Data for processing:
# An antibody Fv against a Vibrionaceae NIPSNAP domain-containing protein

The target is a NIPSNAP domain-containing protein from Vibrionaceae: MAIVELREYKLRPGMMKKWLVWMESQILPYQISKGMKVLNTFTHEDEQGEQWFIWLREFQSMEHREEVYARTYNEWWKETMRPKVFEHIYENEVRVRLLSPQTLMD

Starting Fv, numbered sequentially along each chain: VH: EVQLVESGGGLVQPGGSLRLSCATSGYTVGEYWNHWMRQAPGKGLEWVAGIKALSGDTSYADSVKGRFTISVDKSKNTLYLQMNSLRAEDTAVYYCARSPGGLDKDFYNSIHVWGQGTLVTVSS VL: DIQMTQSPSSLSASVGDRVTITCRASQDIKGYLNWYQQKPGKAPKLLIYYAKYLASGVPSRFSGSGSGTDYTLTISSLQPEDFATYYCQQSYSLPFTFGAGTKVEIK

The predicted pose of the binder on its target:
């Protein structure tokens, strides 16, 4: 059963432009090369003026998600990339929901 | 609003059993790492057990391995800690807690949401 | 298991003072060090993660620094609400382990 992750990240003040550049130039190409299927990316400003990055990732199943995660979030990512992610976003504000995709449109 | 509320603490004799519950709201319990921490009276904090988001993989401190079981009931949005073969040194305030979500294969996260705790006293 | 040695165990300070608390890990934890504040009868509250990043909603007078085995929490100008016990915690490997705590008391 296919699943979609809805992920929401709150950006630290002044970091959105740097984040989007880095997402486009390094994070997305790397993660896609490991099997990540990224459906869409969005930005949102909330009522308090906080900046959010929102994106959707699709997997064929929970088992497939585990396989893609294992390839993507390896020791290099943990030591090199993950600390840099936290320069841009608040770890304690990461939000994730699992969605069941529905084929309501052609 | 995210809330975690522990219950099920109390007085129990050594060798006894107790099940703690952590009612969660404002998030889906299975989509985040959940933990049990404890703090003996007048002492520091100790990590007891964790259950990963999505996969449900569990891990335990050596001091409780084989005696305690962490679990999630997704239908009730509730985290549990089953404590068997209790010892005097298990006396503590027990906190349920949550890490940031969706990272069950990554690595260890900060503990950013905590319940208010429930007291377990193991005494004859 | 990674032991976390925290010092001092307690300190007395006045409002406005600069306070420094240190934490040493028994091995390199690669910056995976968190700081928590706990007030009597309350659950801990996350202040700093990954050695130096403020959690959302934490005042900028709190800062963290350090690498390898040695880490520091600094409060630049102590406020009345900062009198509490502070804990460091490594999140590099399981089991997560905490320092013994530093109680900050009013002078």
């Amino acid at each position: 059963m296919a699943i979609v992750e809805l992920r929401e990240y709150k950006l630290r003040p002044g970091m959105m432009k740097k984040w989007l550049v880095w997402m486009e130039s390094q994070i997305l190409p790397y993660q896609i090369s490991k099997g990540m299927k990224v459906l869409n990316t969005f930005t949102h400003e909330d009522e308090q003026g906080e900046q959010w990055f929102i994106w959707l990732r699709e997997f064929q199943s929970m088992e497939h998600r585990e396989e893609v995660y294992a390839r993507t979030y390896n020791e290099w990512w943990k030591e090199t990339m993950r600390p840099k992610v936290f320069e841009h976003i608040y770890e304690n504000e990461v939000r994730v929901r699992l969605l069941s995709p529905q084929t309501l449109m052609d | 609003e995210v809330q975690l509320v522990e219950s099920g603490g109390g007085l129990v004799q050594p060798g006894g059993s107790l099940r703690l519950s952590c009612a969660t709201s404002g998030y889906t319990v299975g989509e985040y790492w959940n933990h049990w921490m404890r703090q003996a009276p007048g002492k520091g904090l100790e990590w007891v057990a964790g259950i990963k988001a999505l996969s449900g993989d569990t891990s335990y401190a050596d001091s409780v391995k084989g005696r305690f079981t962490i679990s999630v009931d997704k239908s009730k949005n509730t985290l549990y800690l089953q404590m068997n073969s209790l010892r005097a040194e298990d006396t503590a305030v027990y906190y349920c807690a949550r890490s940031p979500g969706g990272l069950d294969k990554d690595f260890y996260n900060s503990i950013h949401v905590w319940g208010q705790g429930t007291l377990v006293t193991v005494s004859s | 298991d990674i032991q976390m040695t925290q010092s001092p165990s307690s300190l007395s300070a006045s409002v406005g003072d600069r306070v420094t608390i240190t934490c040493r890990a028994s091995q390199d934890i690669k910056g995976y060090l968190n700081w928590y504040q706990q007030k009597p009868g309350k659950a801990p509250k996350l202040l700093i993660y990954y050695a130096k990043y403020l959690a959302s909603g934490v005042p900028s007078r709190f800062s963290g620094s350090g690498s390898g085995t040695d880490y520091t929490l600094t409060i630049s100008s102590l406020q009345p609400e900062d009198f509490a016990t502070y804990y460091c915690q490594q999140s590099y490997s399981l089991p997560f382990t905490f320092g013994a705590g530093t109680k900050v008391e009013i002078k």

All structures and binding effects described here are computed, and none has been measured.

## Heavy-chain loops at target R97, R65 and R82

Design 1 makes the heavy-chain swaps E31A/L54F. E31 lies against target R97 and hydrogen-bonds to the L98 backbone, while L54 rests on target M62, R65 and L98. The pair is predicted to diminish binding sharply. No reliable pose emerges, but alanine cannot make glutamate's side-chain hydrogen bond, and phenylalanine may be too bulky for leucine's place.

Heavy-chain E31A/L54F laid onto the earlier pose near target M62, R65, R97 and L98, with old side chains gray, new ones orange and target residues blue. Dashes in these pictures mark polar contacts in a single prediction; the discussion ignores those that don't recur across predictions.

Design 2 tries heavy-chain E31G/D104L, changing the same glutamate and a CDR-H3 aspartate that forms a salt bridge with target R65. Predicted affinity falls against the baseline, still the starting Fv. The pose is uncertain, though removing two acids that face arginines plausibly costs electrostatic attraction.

Try it:
Set down the lines above as they stand, starting with the first line and ending with the line that contains "The target is".

Solution to this exercise:
# An antibody Fv against a Vibrionaceae NIPSNAP domain-containing protein

The target is a NIPSNAP domain-containing protein from Vibrionaceae: MAIVELREYKLRPGMMKKWLVWMESQILPYQISKGMKVLNTFTHEDEQGEQWFIWLREFQSMEHREEVYARTYNEWWKETMRPKVFEHIYENEVRVRLLSPQTLMD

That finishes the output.